PROVIDED INFORMATION »
====================

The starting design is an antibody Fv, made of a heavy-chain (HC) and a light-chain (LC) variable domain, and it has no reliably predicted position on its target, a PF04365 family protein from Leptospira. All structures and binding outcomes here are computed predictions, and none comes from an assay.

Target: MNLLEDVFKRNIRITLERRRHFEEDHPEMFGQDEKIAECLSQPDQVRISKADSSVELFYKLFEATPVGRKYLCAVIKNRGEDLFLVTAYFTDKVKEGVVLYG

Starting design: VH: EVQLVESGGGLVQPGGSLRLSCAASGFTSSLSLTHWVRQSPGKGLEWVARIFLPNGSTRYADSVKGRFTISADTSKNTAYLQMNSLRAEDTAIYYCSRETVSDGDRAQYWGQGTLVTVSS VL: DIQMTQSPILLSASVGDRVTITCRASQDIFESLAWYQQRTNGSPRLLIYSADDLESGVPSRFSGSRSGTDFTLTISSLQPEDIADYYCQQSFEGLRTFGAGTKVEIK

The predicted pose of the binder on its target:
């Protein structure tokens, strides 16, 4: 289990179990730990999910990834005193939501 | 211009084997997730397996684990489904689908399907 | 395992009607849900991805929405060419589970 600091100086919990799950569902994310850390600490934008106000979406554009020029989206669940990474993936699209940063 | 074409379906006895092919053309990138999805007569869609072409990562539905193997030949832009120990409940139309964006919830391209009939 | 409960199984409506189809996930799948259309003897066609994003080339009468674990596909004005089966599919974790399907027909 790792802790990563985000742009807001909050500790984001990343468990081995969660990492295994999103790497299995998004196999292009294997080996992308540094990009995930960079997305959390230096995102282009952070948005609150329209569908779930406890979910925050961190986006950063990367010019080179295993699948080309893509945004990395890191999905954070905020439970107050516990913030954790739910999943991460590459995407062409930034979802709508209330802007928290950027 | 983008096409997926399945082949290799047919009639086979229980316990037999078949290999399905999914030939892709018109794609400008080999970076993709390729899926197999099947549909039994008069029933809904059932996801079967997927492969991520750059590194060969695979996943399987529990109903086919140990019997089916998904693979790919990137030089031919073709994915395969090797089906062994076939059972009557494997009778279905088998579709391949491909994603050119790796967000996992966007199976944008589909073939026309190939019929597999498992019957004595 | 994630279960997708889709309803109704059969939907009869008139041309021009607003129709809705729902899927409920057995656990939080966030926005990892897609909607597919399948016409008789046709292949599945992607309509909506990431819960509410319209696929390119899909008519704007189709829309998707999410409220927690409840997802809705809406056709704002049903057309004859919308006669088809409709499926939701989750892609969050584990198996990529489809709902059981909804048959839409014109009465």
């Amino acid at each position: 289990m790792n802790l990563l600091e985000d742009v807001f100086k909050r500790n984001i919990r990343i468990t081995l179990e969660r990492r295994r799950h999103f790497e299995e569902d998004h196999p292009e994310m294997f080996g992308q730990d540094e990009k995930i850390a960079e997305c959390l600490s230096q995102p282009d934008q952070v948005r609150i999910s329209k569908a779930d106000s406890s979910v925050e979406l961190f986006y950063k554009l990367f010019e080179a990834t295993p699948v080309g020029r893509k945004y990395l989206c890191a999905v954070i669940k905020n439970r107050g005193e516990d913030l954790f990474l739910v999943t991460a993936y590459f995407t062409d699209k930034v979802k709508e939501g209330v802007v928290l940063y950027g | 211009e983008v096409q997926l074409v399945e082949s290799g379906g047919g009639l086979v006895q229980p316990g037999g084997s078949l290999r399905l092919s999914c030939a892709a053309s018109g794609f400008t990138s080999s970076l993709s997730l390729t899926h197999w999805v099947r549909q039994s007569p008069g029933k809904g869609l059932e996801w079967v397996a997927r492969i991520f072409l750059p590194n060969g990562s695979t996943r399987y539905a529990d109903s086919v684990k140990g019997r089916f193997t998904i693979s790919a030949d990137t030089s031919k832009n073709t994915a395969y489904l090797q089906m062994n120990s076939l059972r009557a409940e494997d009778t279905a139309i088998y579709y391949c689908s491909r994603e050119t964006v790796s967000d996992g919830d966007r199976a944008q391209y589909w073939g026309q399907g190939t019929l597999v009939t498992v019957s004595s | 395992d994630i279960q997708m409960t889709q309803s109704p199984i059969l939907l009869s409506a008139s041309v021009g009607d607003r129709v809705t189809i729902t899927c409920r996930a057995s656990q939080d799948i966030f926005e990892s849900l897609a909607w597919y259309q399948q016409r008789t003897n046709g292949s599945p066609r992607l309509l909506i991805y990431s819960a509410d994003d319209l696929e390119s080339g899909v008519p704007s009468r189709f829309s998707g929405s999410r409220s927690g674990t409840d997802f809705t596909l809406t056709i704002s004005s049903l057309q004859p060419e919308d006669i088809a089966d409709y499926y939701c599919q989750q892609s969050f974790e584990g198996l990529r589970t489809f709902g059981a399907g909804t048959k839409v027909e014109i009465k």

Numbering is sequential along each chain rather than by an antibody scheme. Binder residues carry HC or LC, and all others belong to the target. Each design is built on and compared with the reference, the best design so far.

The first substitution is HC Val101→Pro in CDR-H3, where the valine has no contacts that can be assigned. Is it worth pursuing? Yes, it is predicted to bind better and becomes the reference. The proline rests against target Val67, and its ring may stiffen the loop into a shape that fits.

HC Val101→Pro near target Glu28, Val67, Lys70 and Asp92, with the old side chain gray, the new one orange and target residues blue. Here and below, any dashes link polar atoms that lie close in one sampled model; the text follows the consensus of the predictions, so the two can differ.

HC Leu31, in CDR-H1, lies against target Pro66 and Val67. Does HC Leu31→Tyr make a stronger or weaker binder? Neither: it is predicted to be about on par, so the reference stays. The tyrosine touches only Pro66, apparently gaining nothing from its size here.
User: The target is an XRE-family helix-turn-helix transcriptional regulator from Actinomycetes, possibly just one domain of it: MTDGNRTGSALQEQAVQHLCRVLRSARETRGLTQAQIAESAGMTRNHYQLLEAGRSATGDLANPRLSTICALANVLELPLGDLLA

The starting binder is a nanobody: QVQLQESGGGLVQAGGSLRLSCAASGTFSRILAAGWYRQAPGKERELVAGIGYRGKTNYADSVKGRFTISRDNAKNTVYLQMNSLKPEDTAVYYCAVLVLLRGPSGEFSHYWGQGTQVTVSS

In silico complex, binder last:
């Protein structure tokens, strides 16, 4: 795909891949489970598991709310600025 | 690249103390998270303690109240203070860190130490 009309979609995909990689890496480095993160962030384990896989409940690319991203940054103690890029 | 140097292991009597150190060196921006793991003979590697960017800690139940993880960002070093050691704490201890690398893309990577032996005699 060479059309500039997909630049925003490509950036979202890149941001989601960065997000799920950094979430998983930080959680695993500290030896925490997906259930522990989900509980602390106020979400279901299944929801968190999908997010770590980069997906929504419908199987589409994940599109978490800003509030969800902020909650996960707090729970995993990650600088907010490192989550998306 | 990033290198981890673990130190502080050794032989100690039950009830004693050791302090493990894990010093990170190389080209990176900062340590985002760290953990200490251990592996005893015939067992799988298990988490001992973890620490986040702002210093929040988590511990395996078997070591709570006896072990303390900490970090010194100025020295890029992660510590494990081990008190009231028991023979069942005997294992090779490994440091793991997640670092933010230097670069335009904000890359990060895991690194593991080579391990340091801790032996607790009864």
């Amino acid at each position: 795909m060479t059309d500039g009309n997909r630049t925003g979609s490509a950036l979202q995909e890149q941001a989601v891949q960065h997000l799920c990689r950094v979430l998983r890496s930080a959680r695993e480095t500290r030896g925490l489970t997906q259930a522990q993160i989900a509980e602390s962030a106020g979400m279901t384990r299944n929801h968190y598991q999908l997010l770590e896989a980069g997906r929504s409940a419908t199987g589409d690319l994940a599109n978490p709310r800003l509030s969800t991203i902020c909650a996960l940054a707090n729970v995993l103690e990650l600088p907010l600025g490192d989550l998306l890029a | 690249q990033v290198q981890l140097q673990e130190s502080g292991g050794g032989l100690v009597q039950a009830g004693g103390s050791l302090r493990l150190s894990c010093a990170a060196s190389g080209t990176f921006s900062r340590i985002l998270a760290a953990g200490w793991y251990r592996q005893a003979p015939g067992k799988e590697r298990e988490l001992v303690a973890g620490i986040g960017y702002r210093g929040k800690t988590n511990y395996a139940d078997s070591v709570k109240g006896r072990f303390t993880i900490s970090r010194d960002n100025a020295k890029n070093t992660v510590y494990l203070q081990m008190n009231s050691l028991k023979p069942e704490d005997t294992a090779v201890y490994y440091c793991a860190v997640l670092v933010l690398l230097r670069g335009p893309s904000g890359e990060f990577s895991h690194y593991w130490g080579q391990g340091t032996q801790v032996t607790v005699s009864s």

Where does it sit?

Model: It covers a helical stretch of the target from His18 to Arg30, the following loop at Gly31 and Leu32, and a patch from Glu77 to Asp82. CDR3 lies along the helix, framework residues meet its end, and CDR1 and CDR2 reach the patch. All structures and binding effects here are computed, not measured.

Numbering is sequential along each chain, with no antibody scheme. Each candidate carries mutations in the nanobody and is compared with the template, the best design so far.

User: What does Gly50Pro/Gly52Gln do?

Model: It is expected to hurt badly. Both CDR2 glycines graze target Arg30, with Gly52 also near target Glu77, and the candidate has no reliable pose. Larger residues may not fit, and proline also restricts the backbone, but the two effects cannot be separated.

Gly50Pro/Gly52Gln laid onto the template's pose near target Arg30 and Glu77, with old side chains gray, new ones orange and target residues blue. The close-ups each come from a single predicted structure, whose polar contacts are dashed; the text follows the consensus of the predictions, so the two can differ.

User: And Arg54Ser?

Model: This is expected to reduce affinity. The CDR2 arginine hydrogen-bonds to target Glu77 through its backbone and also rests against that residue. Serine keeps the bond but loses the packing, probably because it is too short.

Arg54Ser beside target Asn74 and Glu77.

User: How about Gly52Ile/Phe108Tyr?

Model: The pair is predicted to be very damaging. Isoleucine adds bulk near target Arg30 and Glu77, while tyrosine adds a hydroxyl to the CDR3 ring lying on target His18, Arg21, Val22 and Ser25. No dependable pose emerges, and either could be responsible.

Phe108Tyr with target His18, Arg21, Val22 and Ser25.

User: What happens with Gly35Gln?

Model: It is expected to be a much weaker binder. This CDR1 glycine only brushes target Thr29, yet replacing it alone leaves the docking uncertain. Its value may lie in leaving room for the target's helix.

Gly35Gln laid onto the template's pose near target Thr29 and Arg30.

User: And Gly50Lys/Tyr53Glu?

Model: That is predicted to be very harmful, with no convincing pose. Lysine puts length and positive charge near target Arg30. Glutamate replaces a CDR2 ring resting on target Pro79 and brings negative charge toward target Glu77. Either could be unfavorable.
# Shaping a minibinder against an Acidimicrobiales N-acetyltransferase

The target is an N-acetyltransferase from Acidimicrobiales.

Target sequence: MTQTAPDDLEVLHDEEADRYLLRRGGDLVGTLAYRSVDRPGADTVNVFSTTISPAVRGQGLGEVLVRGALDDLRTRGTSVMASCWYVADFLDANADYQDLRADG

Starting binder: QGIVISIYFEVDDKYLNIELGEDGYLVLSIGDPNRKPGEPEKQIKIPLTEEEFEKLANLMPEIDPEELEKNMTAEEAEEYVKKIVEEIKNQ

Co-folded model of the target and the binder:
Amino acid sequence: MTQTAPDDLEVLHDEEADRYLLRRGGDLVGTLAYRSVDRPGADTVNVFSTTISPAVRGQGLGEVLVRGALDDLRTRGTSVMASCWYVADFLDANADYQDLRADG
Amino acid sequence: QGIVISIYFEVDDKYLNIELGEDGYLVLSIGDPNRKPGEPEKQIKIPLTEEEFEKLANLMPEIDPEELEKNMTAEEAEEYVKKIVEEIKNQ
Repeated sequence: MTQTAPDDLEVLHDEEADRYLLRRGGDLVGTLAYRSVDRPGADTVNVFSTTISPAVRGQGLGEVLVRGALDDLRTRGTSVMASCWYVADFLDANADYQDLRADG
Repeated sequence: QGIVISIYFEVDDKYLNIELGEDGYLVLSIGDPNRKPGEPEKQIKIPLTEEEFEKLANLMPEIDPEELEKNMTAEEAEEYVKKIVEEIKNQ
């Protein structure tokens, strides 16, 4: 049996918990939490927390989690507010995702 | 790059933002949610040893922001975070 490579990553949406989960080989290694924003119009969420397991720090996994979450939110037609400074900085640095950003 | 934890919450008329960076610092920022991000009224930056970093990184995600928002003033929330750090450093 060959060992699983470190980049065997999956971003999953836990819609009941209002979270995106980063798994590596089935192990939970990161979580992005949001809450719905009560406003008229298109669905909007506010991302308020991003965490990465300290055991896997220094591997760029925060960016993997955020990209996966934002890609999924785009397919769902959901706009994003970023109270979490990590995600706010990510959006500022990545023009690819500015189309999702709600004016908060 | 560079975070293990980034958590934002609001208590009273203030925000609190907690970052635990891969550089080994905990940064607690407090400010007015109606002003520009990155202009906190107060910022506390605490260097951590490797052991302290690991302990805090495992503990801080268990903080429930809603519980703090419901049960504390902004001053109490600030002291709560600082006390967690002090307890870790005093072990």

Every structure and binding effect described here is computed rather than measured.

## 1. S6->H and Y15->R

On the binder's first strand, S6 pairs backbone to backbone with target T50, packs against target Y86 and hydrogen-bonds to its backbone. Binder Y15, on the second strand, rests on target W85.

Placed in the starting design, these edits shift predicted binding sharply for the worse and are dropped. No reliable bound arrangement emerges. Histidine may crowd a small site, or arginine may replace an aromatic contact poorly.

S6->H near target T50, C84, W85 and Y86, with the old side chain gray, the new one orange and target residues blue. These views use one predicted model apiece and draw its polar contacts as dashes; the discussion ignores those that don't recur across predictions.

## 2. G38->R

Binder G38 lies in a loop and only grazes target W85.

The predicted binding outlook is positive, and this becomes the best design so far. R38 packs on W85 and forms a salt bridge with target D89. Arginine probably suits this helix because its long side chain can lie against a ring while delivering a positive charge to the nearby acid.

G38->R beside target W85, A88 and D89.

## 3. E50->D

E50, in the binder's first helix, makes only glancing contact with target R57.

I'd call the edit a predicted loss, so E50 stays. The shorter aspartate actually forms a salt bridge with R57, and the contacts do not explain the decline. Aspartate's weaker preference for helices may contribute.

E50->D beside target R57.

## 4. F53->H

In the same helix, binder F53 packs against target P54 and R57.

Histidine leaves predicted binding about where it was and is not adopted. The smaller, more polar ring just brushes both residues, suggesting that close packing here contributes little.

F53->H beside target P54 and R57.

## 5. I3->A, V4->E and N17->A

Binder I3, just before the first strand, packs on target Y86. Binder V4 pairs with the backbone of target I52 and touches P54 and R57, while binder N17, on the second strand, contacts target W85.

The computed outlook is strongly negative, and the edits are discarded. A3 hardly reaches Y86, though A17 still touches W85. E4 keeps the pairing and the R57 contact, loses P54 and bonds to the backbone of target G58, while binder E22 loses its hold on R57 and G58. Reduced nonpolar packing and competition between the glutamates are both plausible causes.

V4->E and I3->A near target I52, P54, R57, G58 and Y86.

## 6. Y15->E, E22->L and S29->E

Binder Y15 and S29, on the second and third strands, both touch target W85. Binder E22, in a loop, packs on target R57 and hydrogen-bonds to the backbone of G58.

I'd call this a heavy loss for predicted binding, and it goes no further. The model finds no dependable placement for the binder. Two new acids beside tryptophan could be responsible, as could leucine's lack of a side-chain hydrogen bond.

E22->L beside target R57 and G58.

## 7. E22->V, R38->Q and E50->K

====================

TASK » Go through the listing and copy each line that includes the string "brushes".

SOLUTION TO THIS TASK »
Model: It is expected to be a much weaker binder. This CDR1 glycine only brushes target Thr29, yet replacing it alone leaves the docking uncertain. Its value may lie in leaving room for the target's helix.
Histidine leaves predicted binding about where it was and is not adopted. The smaller, more polar ring just brushes both residues, suggesting that close packing here contributes little.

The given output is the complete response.